Assuming arguendo that the issue of voluntariness was raised, we turn to whether the district court’s failure to give the instruction and conduct the hearing constitutes reversible error. Since there were no requests or objections raised in the district court regarding the confession testimony, the errors asserted on appeal must amount to plain error under the most recent writing of the Supreme Court. United States v. Olano, - U.S. -, -, 113 S.Ct. 1770, 1776-78, 123 L.Ed.2d 508 (1993); Fed.R.Crim.P. 52(b). Under Olano, errors not raised in the district court are treated as forfeited errors and are subject to the plain error standard of review, which “in most cases ... means that the error must have been prejudicial: It must have affected the outcome of the District Court proceedings.” Id., at -, 113 S.Ct. at 1778. A court of appeals should correct a plain forfeited error if failing to do so would “seriously affect the fairness, integrity or *275 public reputation of judicial proceedings.” Id., at -, 113 S.Ct. at 1779. See also United States v. Birdsell, 775 F.2d 645, 653 (5th Cir.1985) (“Plain error ... must be obvious, substantial, and so basic and prejudicial that the resulting trial lacks the fundamental elements of justice.”), cert. denied, 476 U.S. 1119, 106 S.Ct. 1979, 90 L.Ed.2d 662 (1986). Under the plain error standard of review, the defendant bears the burden of persuasion with respect to prejudice. Olano, — U.S. at -, 113 S.Ct. at 1778. We review a claim of plain error against the entire record. United States v. Young, 470 U.S. 1, 14, 105 S.Ct. 1038, 1046, 84 L.Ed.2d 1 (1985).

While Olano leaves open the possibility that some forfeited errors can be corrected regardless .of their effect on the outcome of the trial, or that some errors should be presumed prejudicial, — U.S. at -, 113 S.Ct. at 1778, we conclude that such a special case is not presented here.
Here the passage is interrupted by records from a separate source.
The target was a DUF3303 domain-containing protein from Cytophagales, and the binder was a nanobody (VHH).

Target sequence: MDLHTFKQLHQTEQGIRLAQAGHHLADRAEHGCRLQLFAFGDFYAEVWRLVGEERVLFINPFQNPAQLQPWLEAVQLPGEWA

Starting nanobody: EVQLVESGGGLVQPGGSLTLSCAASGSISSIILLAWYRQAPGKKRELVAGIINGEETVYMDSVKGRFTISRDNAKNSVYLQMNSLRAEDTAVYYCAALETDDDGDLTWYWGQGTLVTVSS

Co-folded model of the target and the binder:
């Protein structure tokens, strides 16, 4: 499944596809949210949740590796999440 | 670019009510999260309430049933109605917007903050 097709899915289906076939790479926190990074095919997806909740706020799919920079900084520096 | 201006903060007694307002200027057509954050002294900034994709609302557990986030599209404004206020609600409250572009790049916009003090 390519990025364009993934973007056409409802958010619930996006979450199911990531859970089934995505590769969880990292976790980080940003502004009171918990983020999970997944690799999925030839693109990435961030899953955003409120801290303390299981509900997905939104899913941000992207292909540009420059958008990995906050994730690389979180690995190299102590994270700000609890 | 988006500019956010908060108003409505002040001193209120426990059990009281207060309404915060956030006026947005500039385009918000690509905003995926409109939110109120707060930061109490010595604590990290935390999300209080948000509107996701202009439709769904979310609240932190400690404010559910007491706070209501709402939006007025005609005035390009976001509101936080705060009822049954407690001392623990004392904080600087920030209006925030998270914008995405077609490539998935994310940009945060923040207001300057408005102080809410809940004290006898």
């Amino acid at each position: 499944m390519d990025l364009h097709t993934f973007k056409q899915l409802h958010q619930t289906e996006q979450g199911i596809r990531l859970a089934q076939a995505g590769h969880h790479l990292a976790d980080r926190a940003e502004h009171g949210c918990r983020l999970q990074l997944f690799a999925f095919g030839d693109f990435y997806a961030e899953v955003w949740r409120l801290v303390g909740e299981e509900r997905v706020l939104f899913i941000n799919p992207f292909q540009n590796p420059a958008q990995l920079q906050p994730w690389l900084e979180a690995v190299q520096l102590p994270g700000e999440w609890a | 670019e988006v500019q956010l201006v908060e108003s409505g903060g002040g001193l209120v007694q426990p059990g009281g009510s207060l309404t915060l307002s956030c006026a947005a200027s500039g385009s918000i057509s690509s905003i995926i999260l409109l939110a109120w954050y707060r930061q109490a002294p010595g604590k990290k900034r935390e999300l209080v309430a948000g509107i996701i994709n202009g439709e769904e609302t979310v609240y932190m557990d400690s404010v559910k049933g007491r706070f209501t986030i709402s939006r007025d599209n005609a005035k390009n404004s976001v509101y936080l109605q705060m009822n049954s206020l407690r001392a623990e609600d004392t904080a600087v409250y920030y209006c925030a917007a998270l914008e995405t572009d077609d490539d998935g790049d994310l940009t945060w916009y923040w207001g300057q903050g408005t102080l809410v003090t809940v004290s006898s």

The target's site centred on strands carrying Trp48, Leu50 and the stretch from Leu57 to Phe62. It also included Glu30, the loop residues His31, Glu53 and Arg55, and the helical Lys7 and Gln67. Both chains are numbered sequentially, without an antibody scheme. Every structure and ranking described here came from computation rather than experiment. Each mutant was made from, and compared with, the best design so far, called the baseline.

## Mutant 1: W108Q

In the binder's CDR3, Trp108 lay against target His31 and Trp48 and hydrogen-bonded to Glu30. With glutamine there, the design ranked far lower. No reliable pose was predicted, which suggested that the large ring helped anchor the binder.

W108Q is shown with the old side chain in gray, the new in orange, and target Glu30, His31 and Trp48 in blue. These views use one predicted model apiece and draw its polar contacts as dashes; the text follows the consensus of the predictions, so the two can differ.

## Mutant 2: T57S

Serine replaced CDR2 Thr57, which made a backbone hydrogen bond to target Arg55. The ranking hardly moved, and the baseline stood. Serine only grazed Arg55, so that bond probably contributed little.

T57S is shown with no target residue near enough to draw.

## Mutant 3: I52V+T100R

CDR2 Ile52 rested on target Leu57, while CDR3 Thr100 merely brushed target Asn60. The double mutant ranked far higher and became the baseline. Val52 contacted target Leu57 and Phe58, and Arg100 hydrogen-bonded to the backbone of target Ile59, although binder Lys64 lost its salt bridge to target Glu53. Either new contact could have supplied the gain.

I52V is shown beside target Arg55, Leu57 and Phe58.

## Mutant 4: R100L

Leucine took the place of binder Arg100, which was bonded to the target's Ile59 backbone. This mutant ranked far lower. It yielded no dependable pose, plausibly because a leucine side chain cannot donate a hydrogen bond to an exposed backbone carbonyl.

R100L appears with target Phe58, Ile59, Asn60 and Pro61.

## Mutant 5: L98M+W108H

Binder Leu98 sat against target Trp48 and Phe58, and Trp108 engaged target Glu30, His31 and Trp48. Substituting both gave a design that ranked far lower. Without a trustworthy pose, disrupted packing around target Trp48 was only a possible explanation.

We hold that a defendant, complaining for the first time on appeal of a failure to comply with § 3501(a), must show that the error “had an unfair prejudicial impact on the jury’s deliberations.” Young, 470 U.S. at 16 n. 14, 105 S.Ct. at 1047 n. 14. 2

Applying this standard of review, we hold that the failure to give the instruction and conduct the hearing was not plain error.